8. The two-stage differential single-screw pyrolysis apparatus of claim 1 wherein the slag hole sealing means is of the structure: the tail end of the inner spiral is provided with a slag hole (15), a slag hole spiral motor (42) is connected with a slag hole spiral reduction box (43) below the slag hole (15), and an output shaft of the slag hole spiral reduction box (43) is connected with a slag hole spiral (46) through a slag hole spiral coupling (45) in a slag hole spiral sealing box (44); the slag hole screw (46) is arranged in the slag hole screw machine barrel (47), and the tail end of the slag hole screw machine barrel (47) is communicated with the charcoal box (16); the outer diameter of the slag hole spiral (46) is a diameter-variable cone spiral, the outer diameter of the first section of the spiral is uniformly and gradually changed, the diameter of the first section of the spiral is constantly larger than that of the tail end of the spiral, the outer diameter of the head end of the spiral is 2 to 3 times of the diameter of the mandrel, and the outer diameter of the tail end of the spiral is 1.5 to 2 times of; the taper of the slag hole spiral machine barrel (47) is 1:10, and the spiral first section of the slag hole is larger than the tail end.
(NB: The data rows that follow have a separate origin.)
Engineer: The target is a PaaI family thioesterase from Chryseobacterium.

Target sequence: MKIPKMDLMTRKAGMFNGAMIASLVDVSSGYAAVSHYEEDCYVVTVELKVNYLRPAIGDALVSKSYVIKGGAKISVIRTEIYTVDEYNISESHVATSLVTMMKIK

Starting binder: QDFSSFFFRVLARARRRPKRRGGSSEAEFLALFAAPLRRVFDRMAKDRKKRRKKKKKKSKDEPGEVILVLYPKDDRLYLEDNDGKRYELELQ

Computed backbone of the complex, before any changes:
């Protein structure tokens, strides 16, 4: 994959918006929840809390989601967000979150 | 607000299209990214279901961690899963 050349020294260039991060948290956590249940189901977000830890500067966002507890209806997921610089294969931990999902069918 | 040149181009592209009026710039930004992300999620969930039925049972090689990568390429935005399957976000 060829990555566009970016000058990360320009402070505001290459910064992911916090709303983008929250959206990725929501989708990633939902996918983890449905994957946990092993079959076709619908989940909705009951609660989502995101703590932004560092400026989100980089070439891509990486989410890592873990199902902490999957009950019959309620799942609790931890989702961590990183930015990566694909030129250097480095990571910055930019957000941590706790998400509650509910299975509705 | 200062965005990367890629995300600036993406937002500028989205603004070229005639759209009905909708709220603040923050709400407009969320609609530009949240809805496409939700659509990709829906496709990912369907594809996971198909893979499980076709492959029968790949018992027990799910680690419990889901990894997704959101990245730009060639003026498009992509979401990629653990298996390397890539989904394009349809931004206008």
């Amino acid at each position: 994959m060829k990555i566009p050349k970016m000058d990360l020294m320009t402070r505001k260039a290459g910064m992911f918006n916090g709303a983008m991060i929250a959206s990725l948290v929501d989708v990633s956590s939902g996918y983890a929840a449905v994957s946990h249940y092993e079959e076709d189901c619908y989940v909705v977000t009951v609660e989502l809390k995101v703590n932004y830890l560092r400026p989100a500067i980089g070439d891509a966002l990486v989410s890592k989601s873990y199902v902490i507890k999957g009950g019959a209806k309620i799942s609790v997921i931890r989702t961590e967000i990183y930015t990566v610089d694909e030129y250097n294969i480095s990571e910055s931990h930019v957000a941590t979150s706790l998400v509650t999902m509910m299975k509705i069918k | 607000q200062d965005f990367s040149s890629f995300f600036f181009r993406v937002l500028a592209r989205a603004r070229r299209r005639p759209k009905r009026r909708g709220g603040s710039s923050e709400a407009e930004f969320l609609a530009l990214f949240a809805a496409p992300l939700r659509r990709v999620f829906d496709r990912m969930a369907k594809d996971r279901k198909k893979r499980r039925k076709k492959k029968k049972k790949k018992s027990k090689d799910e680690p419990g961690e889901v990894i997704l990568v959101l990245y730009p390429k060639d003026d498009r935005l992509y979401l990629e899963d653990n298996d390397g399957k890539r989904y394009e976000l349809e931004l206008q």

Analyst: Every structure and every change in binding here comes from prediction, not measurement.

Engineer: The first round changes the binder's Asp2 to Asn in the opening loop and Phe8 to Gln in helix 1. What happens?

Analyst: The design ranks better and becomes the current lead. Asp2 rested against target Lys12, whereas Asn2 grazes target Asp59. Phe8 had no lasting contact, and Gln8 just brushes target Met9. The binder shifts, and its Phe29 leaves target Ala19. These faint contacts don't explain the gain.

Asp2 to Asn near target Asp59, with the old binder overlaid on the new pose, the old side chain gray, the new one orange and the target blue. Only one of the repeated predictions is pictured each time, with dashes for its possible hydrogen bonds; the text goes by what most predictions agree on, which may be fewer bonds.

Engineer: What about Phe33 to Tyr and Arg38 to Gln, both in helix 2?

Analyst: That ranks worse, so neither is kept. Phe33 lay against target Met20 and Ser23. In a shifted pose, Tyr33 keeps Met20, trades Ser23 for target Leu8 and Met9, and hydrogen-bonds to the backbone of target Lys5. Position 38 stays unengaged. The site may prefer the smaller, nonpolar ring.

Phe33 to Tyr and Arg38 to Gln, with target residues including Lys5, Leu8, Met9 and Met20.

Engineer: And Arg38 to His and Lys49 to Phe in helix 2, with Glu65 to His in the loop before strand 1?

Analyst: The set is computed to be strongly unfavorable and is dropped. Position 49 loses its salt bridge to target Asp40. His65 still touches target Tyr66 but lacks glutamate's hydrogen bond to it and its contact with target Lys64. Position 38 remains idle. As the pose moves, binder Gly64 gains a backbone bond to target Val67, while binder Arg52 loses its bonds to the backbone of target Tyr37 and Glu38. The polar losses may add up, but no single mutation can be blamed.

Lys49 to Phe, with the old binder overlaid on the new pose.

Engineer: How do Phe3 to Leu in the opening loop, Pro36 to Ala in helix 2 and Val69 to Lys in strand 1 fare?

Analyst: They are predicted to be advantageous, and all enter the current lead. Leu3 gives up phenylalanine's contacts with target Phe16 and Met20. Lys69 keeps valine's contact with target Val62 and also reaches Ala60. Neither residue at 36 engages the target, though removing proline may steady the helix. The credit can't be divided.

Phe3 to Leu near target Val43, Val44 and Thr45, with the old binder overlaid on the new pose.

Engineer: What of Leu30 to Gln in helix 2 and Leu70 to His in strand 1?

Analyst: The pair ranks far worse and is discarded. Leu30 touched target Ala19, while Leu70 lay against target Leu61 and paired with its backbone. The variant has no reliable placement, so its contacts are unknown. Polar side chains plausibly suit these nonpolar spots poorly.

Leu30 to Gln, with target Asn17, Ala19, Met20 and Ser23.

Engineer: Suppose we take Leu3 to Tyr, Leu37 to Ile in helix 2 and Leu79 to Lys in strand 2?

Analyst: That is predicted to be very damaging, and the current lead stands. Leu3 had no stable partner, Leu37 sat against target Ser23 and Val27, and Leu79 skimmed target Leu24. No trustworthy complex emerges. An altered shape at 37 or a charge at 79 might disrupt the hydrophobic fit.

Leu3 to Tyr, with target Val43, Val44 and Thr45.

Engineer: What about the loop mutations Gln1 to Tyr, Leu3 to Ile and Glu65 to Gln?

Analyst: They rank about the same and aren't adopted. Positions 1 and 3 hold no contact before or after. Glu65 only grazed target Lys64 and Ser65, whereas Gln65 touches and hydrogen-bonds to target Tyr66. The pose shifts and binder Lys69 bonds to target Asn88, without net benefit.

9. The two-stage differential single-screw pyrolysis apparatus of claim 1, wherein the shaft seal positive pressure device is of the structure: the pneumatic pump (49) is communicated with the outer spiral seal box (3), the outer spiral seal box (3) is connected with the machine barrel (8), an output shaft of the outer spiral reduction box (2) is connected with the outer spiral (9) in the outer spiral seal box (3) through an outer spiral coupler (4), the outer spiral (9) is sleeved on the inner spiral (10) through a labyrinth seal (5), and the machine barrel (8) is sleeved outside the outer spiral (9) and the inner spiral (10); the air pressure pump (49) compresses air, and the positive pressure of 0.1-0.2Mpa exists.